Nick gave us a very detailed and informative education on Paint – the ingredients, the kinds of, the properties, and the colors.  

Paint is made up of pigment – which can be made from a mineral base, that is, things that are found in the ground, (generally more opaque) or from “living things” such as beetles, or from synthetic ingredients (generally more translucent) –  mixed with a binder such as gum Arabic.  Watercolors are made with gum Arabic which allows them to re-wet.   (Watercolor paper is also more important to success than the base for other mediums – use a good quality.)

We discussed the quality of Student Grade vs Artist Grade Paints.  The differences in the two are:  price;  less pigment or less pure pigment in student grade (this really makes a difference when you try to mix three colors); colors are not as permanent as Artist grade.

Paints which are named ---- Hue are usually a mixture of ingredients as opposed to pure pigment, and therefore may you get a bit different result than you are expecting.  There is also a difference in Rose Madder Genuine, made from roots and gum Arabic – which is not permanent unless the label specifically says it is; and Rose Madder made from a chemical.  

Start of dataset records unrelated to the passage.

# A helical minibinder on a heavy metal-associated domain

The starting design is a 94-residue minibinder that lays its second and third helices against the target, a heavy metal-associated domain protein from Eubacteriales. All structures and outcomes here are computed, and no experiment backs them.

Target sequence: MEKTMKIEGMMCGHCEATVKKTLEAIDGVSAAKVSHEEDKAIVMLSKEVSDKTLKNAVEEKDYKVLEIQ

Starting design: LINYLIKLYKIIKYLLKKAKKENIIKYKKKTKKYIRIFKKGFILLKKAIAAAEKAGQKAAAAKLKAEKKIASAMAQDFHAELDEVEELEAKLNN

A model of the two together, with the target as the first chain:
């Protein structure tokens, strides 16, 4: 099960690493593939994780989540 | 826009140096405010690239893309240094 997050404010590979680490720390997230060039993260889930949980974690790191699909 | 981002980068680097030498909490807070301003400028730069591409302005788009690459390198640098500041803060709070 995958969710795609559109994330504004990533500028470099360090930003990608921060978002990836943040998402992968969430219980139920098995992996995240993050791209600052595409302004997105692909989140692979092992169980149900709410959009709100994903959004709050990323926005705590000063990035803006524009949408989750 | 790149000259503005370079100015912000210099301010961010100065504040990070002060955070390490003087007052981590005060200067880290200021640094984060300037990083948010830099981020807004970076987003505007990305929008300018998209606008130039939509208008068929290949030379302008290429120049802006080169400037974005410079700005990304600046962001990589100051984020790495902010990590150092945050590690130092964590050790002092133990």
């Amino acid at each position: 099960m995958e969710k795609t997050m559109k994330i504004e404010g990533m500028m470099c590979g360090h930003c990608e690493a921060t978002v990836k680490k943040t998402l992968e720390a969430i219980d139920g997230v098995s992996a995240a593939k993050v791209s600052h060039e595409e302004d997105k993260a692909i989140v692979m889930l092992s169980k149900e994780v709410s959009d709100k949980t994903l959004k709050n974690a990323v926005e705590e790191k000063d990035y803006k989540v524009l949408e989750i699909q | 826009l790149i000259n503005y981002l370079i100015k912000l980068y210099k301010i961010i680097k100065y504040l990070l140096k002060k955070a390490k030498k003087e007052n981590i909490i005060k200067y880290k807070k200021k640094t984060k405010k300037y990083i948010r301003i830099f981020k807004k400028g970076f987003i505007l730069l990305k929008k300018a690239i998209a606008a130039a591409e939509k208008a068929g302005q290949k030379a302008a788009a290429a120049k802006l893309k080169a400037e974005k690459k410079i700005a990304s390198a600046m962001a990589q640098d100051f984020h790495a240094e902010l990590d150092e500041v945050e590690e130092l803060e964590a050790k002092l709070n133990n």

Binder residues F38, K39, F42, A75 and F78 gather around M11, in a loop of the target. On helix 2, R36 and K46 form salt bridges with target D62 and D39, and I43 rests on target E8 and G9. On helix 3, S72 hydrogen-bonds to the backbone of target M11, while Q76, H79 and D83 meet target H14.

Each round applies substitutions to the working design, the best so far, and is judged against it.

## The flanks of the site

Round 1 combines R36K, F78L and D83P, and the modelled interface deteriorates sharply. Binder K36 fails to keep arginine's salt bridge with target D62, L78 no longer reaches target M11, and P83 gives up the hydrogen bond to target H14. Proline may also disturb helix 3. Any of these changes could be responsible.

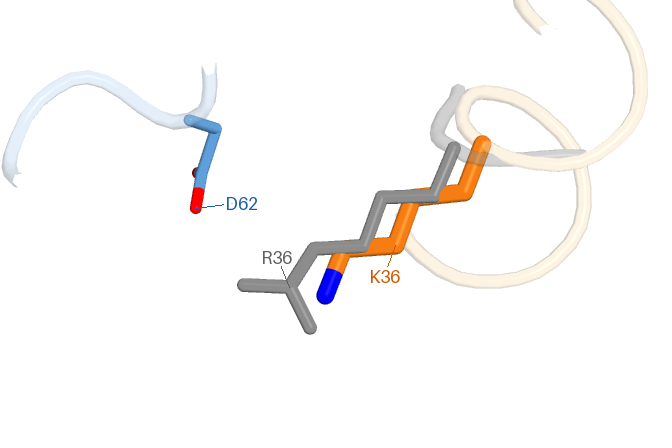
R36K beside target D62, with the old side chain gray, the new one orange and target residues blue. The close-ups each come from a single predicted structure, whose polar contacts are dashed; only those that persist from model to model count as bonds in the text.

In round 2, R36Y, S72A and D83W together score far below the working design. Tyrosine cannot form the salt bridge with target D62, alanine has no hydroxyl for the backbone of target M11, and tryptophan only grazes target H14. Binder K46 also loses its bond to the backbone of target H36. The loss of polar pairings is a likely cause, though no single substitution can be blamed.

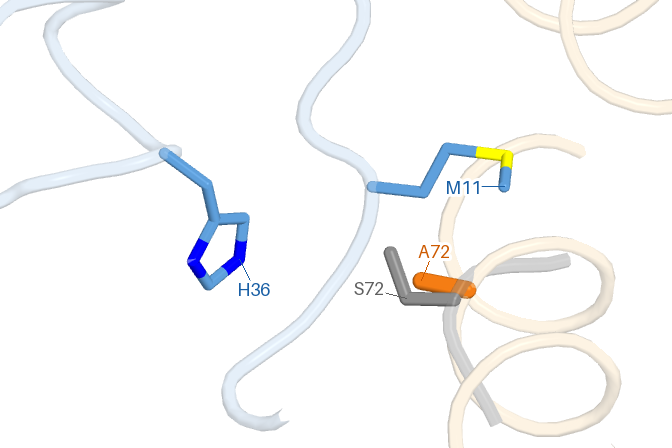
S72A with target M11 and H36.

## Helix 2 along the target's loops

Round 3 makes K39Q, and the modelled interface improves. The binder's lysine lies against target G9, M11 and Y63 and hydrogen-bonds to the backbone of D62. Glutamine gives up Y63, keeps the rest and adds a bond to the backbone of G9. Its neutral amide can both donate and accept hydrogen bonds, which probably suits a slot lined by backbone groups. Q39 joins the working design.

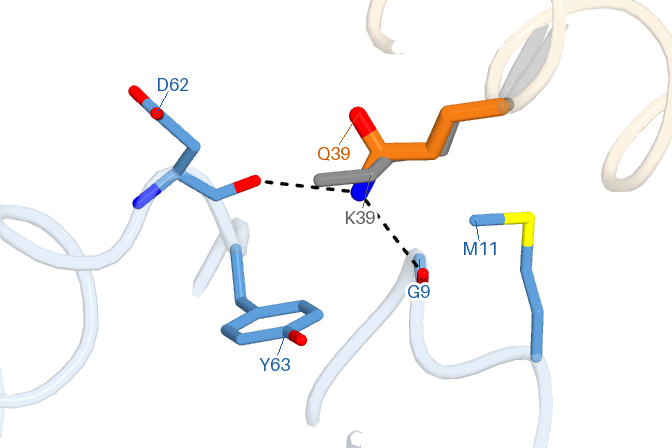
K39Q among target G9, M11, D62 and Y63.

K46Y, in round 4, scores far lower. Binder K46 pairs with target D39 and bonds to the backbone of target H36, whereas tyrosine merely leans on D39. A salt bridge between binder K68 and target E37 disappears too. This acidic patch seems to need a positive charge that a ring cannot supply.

Nick emphasized that we should pay close attention to the labels on the paints we buy.  For instance, an “open” block on a label says it is transparent;  a filled in black block means opaque.  Certain letters mean such things as A = best for lasting;  B is less lasting.

Other interesting facts:   Each Brand has certain colors that they say are their “Primary” colors;  there are certain properties for paints to granulate; have texture, and are opaque – generally mineral paints;  staining colors are usually synthetic, more transparent.  One can download a chart from Windsor Newton that tells all of this kind of information.  Also W/N has seven Mediums:  a granulation media; a blending media; a texture media, an irridescent media; an oxgall media which aids re-wetting and “lifting” and a masking media (only use old or cheap brush).  A tip given – use a bamboo pen to put on masking in small, thin, strokes.

A question about Brushes was answered -  Sable brushes are generally considered the “Best”.  Be gentle with them; clean them well;  don’t use them on canvas.

And, after all this knowledge was given to us – there were additional gifts for each member at the meeting – a  bottle of blending medium, a sample of Windsor Newton’s new Watercolor Paint Marker – very interesting – wide tip or narrow tip (can also be wet), and a Paint Stick (rather like a watercolor crayon).  Everyone was eager to try out these new products.